Content starts

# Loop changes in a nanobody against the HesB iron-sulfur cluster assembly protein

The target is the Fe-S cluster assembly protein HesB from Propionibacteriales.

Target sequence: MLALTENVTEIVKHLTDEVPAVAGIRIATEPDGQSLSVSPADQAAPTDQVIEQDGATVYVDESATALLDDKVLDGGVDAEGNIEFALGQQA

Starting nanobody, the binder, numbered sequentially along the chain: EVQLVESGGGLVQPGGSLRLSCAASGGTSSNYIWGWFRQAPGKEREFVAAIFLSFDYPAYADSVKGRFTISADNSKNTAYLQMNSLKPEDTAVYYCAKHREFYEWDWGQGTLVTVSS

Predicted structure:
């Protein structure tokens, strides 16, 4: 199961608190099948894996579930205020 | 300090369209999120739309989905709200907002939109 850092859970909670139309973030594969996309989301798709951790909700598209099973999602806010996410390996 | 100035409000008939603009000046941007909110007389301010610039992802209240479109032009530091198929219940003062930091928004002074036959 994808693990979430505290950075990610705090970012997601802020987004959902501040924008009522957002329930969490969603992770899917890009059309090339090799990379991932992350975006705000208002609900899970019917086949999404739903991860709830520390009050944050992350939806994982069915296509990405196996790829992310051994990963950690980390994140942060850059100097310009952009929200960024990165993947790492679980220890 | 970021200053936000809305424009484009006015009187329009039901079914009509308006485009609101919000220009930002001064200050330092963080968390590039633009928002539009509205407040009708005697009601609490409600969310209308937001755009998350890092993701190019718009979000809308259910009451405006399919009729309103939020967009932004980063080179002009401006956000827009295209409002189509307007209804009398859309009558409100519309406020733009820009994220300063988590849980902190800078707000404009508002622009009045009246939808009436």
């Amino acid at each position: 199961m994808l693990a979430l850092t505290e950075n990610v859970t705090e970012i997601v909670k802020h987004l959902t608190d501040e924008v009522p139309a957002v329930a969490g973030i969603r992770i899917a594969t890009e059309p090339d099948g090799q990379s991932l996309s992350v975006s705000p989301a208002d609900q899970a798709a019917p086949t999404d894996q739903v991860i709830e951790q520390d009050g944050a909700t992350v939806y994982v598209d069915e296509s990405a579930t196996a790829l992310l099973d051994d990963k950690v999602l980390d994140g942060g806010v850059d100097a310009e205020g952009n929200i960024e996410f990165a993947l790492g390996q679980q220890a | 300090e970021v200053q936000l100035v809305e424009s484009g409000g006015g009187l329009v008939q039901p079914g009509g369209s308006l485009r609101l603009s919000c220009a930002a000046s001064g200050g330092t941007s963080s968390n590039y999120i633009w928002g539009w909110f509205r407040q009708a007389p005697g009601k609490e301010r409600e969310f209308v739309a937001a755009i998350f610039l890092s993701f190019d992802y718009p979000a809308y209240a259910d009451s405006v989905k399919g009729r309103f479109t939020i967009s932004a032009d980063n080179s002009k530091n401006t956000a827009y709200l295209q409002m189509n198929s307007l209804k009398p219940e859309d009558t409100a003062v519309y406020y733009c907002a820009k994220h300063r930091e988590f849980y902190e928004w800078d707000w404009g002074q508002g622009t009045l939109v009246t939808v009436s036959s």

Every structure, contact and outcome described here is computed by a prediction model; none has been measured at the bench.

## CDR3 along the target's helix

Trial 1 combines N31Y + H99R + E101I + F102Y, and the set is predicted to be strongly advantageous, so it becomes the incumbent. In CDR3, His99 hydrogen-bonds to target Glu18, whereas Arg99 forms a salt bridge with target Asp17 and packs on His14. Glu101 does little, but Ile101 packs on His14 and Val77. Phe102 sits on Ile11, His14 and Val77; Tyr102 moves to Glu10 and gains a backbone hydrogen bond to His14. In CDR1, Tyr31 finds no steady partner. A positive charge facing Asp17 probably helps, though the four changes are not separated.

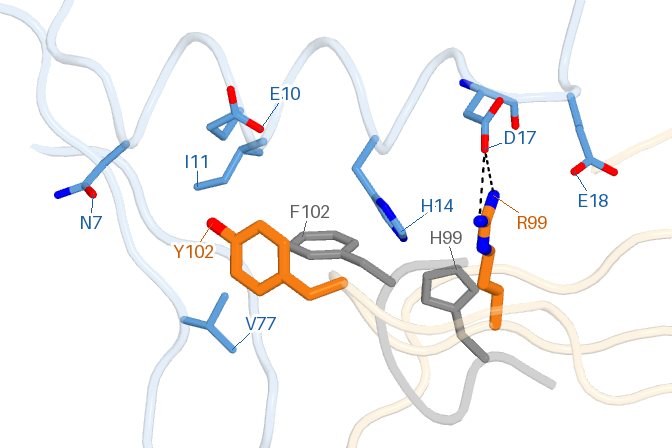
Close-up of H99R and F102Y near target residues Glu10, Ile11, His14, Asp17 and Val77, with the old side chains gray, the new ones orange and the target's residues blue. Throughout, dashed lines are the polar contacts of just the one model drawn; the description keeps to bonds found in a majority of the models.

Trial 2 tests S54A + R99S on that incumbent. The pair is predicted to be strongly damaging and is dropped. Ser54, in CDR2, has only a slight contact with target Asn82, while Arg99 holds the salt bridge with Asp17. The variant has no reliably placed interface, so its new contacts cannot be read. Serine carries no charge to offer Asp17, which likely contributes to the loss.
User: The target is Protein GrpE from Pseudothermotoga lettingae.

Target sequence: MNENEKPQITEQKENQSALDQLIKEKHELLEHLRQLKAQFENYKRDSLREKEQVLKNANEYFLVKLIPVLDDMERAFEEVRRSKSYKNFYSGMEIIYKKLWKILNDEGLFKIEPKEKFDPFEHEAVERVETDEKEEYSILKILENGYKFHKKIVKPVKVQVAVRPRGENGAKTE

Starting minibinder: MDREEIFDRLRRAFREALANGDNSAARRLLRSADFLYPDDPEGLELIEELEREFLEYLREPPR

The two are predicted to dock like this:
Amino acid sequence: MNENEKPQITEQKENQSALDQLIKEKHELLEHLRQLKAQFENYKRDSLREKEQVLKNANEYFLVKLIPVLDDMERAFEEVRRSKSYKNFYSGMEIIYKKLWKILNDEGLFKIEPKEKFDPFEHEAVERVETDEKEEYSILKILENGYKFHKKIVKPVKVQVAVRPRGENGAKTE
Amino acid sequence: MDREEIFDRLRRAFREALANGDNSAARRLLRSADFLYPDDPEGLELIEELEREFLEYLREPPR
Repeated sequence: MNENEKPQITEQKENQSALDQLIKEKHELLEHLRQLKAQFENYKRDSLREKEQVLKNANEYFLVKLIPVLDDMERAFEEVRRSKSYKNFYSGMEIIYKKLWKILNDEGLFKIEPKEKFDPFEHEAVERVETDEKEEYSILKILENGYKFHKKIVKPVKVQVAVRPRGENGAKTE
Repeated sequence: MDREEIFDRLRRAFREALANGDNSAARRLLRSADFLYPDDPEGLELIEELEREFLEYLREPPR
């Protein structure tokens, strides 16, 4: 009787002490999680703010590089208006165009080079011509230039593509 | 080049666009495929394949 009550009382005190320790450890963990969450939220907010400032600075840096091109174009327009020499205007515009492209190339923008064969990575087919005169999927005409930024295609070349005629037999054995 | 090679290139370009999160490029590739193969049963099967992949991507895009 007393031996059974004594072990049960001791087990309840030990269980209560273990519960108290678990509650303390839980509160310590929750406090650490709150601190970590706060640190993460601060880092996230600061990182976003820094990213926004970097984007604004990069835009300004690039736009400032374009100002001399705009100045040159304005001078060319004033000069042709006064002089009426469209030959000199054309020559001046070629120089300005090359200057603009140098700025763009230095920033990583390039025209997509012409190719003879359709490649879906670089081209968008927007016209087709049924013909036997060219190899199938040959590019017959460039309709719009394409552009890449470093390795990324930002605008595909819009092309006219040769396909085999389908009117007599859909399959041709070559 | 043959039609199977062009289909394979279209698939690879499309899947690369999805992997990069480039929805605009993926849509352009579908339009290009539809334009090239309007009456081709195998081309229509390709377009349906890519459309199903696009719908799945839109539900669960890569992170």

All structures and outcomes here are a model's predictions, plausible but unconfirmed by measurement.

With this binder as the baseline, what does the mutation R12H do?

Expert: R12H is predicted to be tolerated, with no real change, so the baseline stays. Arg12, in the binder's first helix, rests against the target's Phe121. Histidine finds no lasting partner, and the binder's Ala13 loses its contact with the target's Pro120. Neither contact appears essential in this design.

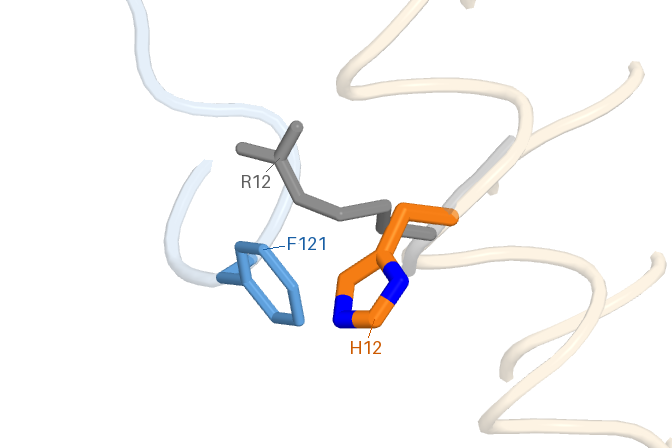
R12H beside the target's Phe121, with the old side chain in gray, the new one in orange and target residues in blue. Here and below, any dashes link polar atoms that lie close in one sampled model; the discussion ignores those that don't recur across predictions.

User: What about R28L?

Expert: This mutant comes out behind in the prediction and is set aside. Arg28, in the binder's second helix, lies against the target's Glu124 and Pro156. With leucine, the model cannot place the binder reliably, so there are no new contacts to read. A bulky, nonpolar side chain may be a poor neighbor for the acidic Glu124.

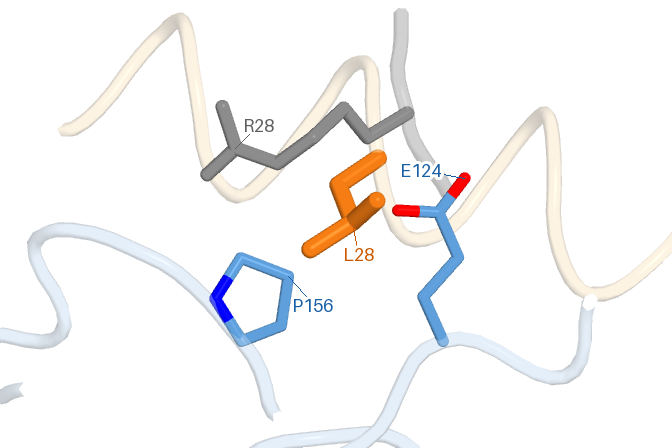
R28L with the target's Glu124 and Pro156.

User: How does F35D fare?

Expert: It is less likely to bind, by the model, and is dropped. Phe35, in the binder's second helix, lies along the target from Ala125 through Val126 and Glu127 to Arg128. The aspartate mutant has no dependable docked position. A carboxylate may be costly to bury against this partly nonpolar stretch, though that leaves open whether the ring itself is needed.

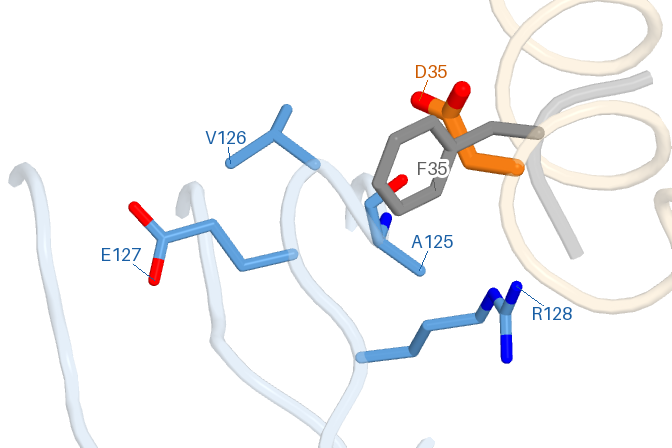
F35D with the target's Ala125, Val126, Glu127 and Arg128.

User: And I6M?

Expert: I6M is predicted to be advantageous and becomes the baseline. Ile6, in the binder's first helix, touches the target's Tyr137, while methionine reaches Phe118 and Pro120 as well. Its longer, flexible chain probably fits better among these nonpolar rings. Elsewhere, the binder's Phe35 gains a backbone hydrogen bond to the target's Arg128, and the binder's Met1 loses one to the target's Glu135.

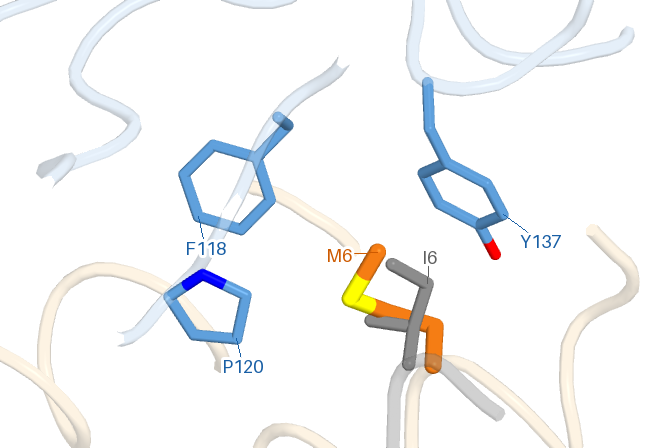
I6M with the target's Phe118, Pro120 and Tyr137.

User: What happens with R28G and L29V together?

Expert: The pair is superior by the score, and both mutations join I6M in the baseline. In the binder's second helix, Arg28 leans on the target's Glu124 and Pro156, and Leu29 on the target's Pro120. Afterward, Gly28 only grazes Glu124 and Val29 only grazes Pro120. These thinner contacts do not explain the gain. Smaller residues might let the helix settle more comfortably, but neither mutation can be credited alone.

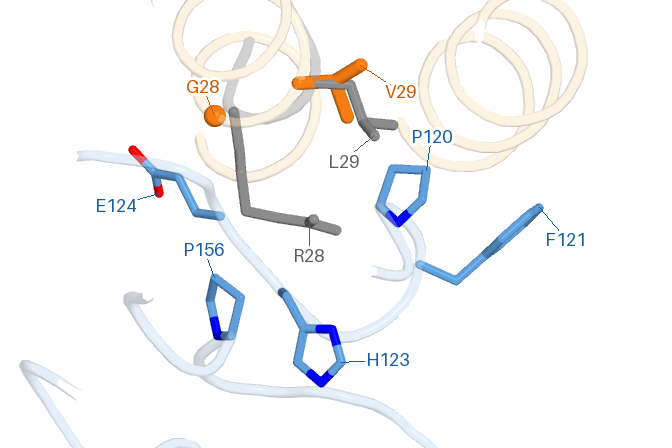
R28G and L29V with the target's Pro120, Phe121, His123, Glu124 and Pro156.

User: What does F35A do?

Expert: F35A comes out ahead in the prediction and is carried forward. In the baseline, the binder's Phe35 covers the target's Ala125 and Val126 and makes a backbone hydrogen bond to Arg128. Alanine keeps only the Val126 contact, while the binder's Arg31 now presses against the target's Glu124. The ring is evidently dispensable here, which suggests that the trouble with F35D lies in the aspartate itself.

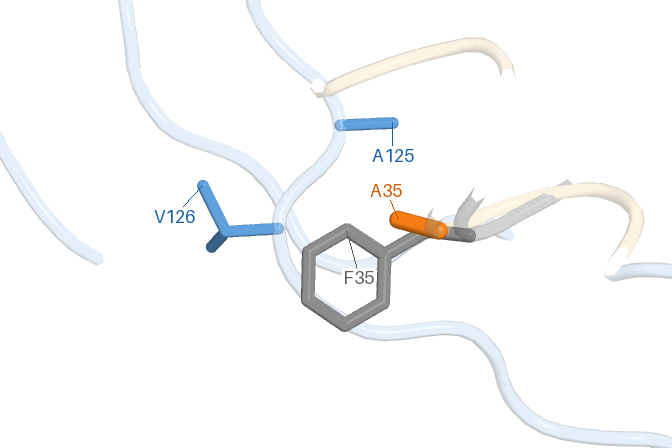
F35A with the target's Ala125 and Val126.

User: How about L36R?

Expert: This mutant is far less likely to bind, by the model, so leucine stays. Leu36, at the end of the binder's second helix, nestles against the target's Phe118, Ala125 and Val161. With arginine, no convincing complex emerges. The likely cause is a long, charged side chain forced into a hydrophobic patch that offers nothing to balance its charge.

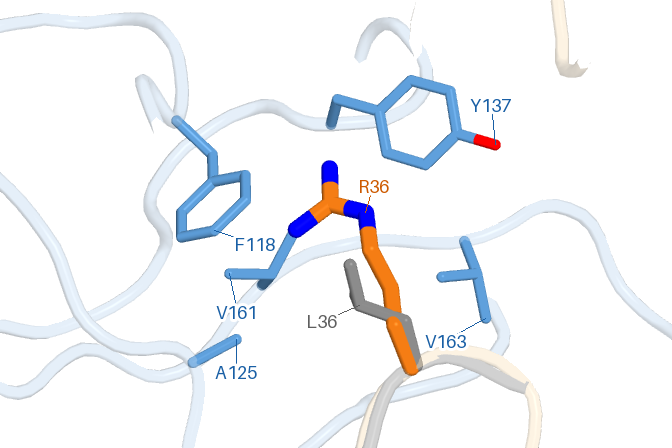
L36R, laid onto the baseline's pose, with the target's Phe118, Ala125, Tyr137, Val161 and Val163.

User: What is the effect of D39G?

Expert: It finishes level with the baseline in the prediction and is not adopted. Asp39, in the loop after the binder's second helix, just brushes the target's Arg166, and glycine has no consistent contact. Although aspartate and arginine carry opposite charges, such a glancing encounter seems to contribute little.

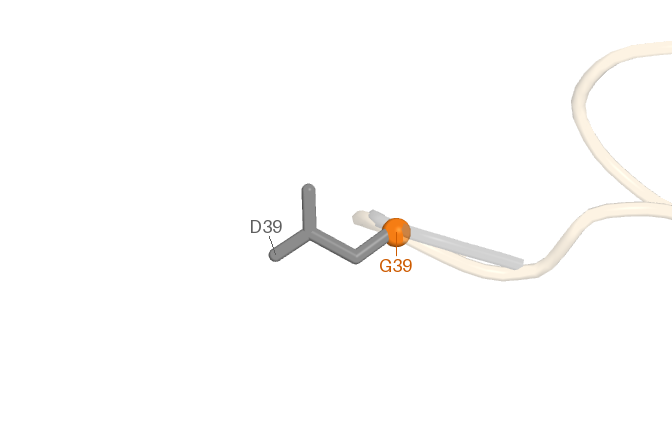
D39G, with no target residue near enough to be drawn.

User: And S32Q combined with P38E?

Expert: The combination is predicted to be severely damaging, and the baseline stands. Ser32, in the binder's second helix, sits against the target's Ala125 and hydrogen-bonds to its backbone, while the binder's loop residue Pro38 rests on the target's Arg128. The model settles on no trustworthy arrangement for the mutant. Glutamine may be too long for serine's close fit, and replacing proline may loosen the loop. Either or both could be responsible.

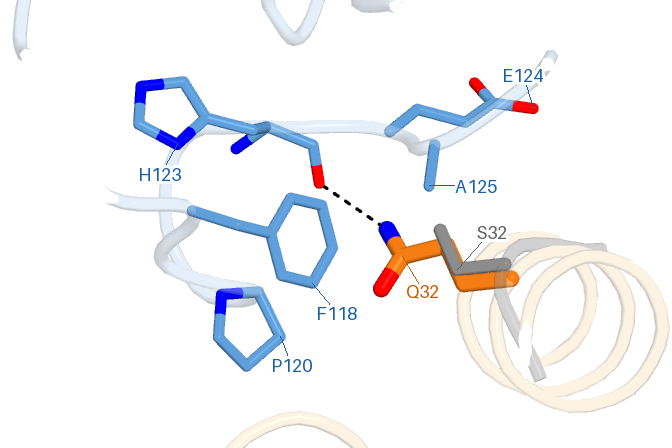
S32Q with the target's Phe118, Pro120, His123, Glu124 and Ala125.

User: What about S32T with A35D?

Content ends

EXERCISE GOAL. Using the material, show each line where the string "orange" can be found.

WRITTEN REPLY.
Close-up of H99R and F102Y near target residues Glu10, Ile11, His14, Asp17 and Val77, with the old side chains gray, the new ones orange and the target's residues blue. Throughout, dashed lines are the polar contacts of just the one model drawn; the description keeps to bonds found in a majority of the models.
R12H beside the target's Phe121, with the old side chain in gray, the new one in orange and target residues in blue. Here and below, any dashes link polar atoms that lie close in one sampled model; the discussion ignores those that don't recur across predictions.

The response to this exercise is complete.